On QE, they are bound to surprise because there are so many possibilities for a consensus to coalesce around. The spectrum of options ranges from the dovish, where the Fed adds to the USD300bn of Treasury purchases and accelerates the pace of purchases, to the hawkish, where it scales back the commitment for purchases. Among the possibilities is that the Fed simply defers the decision, and stretches out the existing purchases until they make a decision at the next meeting!

What Of The German Election And The DAX
Utilities will likely be in focus again, as business-friendly governments usually take a more relaxed stance on the nuclear debate. Should the CDU be in the driver’s seat of the next government, I think it should be good news for the investment cases of the two large German utilities, RWE and E.ON. I would naturally look for construction stocks, such as Hochtief (OTC:HOCFF) and Bilfinger Berger (OTCPK:BFLBY), to benefit if the SPD is again part of the government. Financial services stocks, especially Deutsche Börse (OTCPK:DBOEY), would benefit from the SPD losing the election, in my opinion.

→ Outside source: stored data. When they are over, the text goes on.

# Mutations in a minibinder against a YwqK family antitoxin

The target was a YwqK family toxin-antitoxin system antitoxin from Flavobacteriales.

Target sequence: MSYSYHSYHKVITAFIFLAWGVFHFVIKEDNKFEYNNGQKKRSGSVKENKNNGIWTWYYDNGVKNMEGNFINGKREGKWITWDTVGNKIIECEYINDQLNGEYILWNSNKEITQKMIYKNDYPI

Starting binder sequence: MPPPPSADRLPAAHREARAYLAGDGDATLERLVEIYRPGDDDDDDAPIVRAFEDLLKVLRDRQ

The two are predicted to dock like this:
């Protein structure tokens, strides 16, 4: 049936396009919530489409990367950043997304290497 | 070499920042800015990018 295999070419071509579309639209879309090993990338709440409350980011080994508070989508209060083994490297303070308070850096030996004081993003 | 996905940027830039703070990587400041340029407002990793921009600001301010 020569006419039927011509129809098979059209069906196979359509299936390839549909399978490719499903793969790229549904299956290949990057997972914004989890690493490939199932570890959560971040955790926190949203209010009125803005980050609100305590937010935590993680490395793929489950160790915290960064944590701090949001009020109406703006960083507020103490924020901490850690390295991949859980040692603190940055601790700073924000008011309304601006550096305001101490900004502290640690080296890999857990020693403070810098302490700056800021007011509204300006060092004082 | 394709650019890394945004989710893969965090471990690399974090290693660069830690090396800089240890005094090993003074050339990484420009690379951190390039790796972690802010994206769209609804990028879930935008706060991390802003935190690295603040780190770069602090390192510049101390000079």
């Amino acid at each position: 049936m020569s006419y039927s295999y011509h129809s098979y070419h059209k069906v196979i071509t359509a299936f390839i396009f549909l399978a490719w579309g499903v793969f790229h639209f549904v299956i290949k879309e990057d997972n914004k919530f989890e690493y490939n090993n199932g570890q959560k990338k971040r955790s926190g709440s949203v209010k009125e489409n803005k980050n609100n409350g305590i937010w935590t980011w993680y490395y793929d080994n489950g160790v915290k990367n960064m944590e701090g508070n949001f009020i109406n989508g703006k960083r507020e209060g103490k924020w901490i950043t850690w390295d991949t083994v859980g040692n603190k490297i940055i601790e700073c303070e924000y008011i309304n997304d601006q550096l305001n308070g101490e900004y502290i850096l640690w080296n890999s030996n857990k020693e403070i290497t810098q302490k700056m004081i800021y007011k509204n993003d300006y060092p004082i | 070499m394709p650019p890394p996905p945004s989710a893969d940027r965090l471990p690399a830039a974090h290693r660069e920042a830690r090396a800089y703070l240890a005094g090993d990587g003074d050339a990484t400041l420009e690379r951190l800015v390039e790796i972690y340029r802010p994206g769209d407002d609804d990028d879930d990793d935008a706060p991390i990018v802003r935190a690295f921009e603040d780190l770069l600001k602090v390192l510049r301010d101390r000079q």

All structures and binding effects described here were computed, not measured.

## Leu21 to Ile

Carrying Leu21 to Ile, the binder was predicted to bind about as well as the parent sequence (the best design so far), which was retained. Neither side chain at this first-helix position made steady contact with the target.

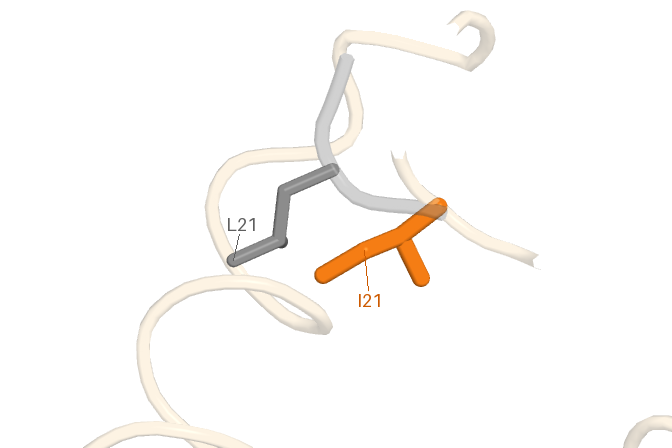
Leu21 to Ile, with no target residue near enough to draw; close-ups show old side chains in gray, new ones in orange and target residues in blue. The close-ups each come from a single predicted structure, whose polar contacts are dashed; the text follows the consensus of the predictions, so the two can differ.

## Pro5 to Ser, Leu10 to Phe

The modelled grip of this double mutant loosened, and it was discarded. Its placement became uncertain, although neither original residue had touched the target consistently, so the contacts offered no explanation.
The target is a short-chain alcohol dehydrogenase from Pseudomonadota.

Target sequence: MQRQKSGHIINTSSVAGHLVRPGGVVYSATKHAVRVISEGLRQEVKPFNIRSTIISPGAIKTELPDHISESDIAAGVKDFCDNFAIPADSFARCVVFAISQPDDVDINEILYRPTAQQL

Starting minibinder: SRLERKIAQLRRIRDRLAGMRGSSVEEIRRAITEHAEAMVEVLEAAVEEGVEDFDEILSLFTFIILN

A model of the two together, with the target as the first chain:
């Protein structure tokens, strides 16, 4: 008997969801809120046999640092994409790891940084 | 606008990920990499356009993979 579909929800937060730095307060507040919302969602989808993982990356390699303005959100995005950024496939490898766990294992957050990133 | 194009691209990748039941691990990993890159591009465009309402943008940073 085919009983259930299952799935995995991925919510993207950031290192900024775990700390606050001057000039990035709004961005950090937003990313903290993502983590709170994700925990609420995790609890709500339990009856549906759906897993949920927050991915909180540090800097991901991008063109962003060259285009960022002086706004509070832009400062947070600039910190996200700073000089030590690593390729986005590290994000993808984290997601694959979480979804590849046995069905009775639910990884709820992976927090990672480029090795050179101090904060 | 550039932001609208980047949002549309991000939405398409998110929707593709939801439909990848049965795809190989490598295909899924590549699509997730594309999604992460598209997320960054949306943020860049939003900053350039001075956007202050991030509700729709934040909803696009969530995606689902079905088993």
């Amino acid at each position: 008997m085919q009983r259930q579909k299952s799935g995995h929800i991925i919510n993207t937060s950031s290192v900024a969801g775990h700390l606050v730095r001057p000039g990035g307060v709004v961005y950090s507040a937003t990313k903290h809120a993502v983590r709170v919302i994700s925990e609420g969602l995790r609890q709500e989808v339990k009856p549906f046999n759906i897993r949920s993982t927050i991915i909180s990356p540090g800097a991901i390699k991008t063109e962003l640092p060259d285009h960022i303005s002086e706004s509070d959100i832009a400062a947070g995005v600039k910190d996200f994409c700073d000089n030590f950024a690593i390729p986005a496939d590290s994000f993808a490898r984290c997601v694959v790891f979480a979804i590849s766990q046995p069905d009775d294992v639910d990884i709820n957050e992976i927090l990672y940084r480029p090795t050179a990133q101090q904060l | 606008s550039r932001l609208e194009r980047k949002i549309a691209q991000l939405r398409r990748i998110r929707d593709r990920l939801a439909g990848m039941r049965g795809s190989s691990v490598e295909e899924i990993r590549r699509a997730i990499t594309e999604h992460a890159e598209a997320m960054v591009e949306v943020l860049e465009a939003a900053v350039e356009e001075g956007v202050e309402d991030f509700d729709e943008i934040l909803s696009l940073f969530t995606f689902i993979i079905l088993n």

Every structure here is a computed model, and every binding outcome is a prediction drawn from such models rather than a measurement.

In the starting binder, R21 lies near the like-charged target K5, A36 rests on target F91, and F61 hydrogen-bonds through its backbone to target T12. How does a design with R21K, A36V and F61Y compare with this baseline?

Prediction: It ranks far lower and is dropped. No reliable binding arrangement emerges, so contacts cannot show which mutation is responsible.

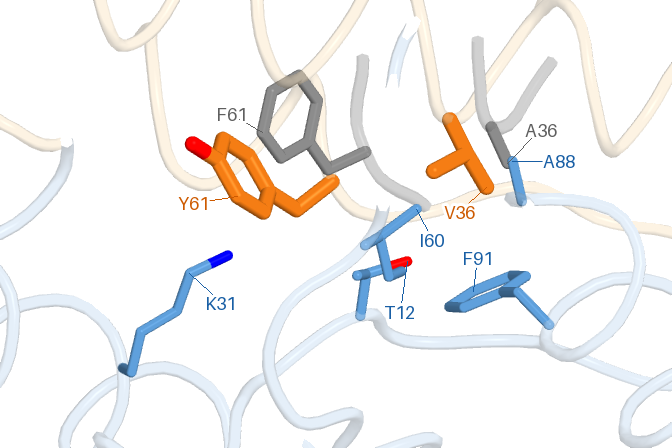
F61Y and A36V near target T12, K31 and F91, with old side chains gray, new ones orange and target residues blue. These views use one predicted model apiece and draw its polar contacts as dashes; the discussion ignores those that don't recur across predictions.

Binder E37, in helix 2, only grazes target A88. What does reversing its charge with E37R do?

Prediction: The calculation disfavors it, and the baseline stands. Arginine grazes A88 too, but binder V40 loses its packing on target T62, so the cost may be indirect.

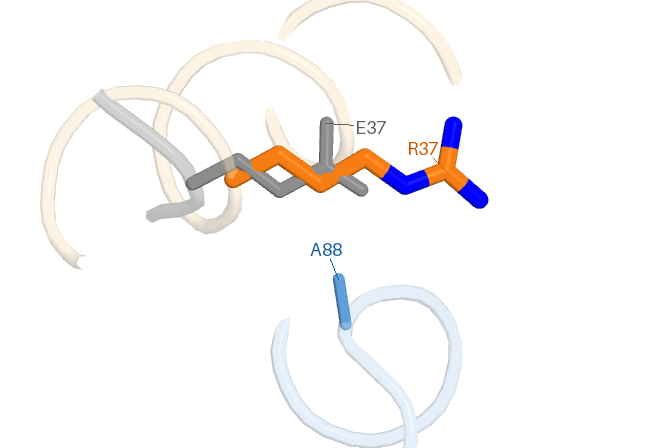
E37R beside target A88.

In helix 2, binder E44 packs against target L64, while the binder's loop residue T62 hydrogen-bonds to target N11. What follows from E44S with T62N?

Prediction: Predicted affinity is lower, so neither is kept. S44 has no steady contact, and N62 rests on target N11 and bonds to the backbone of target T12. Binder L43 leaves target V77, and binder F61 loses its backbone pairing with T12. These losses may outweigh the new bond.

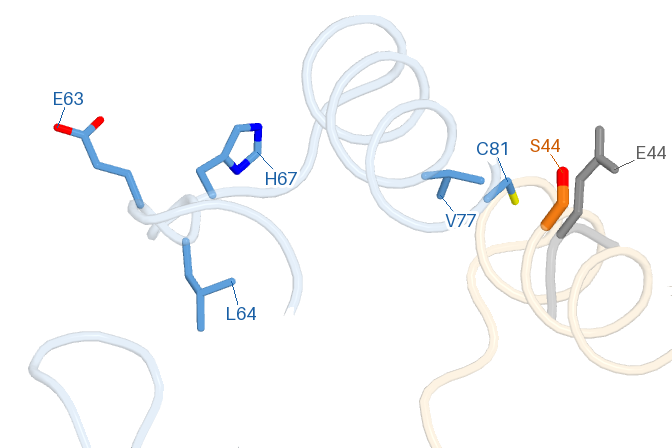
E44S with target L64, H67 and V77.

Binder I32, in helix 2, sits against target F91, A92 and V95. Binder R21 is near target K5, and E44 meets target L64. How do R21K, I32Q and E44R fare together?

Staying with the Fatherland this morning, we get the key German Ifo business confidence survey (one of the handful of indicators the ECB take seriously). The survey is likely to register some further improvement to around 86.1 in June, with both the current assessment and expectations likely to rise. However, even at this level the index would only be consistent with a slower pace of contraction and remain below its average of 97 in 2008 and 106 in 2007. Therefore, I would not get too excited about it in terms of implications for growth at current levels. Unless it records a much better than expected outcome it should leave the EUR unperturbed.

Equities Today

  • Mineral extractor Anglo American (AAUK) is 12.5% up after a £41bn approach from Xstrata (OTC:XSRAF) as they attempt to challenge for BHP Billiton’s (NYSE:BHP) crown.
  • Porsche (OTCPK:POAHF) is up a tad on a report that Daimler (DAI) may be interested in acquiring a stake to help cooperation with VW (OTCPK:VLKAY) on the Merk A & B class models. Daimler called the reports “speculation”.
  • Oil producers are weaker this morning as crude dropped below $70.
  • AIB has confirmed that it has accepted offers to exchange six series of Euro and Sterling hybrid securities (€868m and £368m) for the equivalent of c.€1.3bn of new lower Tier 2. The take up rate is significantly better than expected, resulting in a much larger than expected Euro 1.1 billion impact on capital. This benefit leaves the bank just €400 million short of the €1.5 billion target set back in May.